Credible reports have stated that Paul ignored repeated attempts by Atwin to have a frank discussion and she ignored requests by many party members to disavow Zatzman’s attack. Even after the party’s governing body, the Federal Green Council, met last week with the leader and insisted that she issue a statement supporting her MPs and repudiating her advisor’s inflammatory comments, we have yet to hear that sort of clarity from her.

Instead, she has gone on the attack, claiming Atwin and the Liberals had been in talks well before the Israel-Zatzman brouhaha. She has publicly denounced the Liberals and especially the Prime Minister for ‘poaching’ her MP. She has called him a fake feminist and said he hides behind his deputy, Chrystia Freeland, his ‘feminist shield.’
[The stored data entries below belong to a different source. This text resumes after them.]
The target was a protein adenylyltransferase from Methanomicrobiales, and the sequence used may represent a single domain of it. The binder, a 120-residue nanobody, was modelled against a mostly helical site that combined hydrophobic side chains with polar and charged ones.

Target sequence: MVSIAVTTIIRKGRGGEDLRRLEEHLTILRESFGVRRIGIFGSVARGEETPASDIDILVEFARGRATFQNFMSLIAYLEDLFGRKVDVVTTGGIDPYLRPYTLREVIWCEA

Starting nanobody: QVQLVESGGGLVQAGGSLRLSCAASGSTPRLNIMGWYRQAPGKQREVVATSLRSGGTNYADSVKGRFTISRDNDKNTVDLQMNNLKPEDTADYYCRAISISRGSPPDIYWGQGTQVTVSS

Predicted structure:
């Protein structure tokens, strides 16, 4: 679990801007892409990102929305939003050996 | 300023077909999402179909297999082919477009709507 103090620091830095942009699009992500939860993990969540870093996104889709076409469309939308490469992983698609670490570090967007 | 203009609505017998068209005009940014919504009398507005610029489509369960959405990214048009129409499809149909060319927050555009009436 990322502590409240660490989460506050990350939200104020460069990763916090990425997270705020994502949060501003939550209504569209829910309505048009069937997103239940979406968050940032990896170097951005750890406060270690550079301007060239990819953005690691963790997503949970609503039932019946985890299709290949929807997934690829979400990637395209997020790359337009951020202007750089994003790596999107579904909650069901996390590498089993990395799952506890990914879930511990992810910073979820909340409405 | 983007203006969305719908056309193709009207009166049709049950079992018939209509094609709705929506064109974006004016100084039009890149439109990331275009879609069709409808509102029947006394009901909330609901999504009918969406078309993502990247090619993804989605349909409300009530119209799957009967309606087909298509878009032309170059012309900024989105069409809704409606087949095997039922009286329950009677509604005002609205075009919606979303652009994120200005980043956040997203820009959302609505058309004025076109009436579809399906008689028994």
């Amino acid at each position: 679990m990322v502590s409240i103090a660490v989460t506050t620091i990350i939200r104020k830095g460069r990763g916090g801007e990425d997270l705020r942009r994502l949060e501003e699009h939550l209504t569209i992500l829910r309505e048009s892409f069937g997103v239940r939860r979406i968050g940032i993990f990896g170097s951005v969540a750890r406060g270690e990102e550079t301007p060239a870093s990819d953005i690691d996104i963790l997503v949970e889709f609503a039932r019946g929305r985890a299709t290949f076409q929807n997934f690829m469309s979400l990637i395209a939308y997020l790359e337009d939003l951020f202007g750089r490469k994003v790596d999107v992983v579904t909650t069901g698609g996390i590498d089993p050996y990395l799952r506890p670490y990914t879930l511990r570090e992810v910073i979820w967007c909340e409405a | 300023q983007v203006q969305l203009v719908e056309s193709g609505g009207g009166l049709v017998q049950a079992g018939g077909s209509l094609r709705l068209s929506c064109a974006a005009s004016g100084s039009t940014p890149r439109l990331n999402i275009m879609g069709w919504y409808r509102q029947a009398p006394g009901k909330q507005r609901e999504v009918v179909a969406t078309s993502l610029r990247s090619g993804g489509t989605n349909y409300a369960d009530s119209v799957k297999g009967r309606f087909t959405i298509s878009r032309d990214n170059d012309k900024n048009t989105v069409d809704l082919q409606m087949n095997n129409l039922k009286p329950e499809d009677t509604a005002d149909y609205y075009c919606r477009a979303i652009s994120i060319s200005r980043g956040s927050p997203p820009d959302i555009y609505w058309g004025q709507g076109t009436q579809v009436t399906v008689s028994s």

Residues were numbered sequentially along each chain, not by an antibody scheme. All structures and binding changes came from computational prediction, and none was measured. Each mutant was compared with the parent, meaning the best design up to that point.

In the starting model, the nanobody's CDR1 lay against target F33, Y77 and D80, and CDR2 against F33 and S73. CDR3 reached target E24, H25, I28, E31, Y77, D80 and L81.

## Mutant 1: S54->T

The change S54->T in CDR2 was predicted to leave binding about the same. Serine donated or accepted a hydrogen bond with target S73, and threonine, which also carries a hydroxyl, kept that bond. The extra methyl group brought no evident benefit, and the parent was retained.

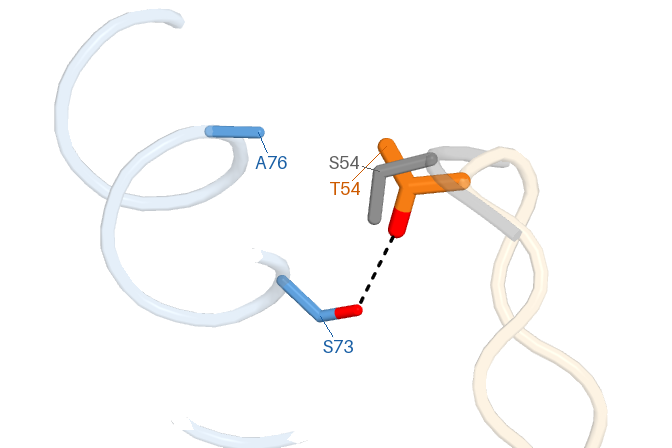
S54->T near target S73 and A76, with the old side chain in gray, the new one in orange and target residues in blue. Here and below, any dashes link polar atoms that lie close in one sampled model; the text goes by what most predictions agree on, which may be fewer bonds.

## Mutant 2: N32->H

The Identity Politics Minefield

As a woman in politics, Paul should know better than to imply that someone as accomplished as Freeland is in a powerful position primarily because of her gender. She can’t claim to work for diversity and inclusion in politics but then denigrate the achievements of those who have prevailed over those very obstacles she claims to work against.

Paul is also lashing out against those in her own party, claiming that a culture of sexism and misogyny is hampering her ability to lead. There is undoubtedly some degree of that in the Green Party but, considering that the party has been led for the last 13 years by Elizabeth May, the charge of rampant sexism is difficult to swallow.

Ms. Paul is also Black and Jewish, a combination that hasn’t been seen at this country’s federal leadership level. She needs to be careful not to weaponize those identities to the extent that any criticism of her or her leadership style becomes off limits. Accusations of an unwillingness to listen or of dismissiveness aren’t illegitimate simply because she’s a woman, or Black or Jewish.

Losing Focus – Losing Support

Judy Green recently learned that despite her many years of hard work in the Green Party, her nomination to run in the upcoming federal election was nixed by Paul and her chief of staff, Philip Spidle. She was given no reason, simply that she had failed the vetting process. My guess is that simply writing this article would result in my own disbarment from running again for the Greens.

People like me who were attracted to the Green Party because of the positive politics of Elizabeth May are feeling abandoned. The party I joined and ran under had a broad range of policies that offered serious alternatives to Canadians.

While the climate crisis is the lens that filters much of what the Green Party proposes, the issues that it champions are many: a guaranteed livable income for all, affordable childcare, robust networks to carry clean energy from coast to coast to coast.

I hope with all my heart that the party weathers this current internal strife so that it can again be the option for Canadians who care about a viable future for their children and grandchildren. Our governments urgently need the benefit of voices in the halls of power that will demand they pay attention to these incredibly critical matters.

I will vote for Green voices at all levels of government no matter who the leader is. The party’s principles and values resonate that strongly for me but I also desperately want leadership that unites us behind those ideals.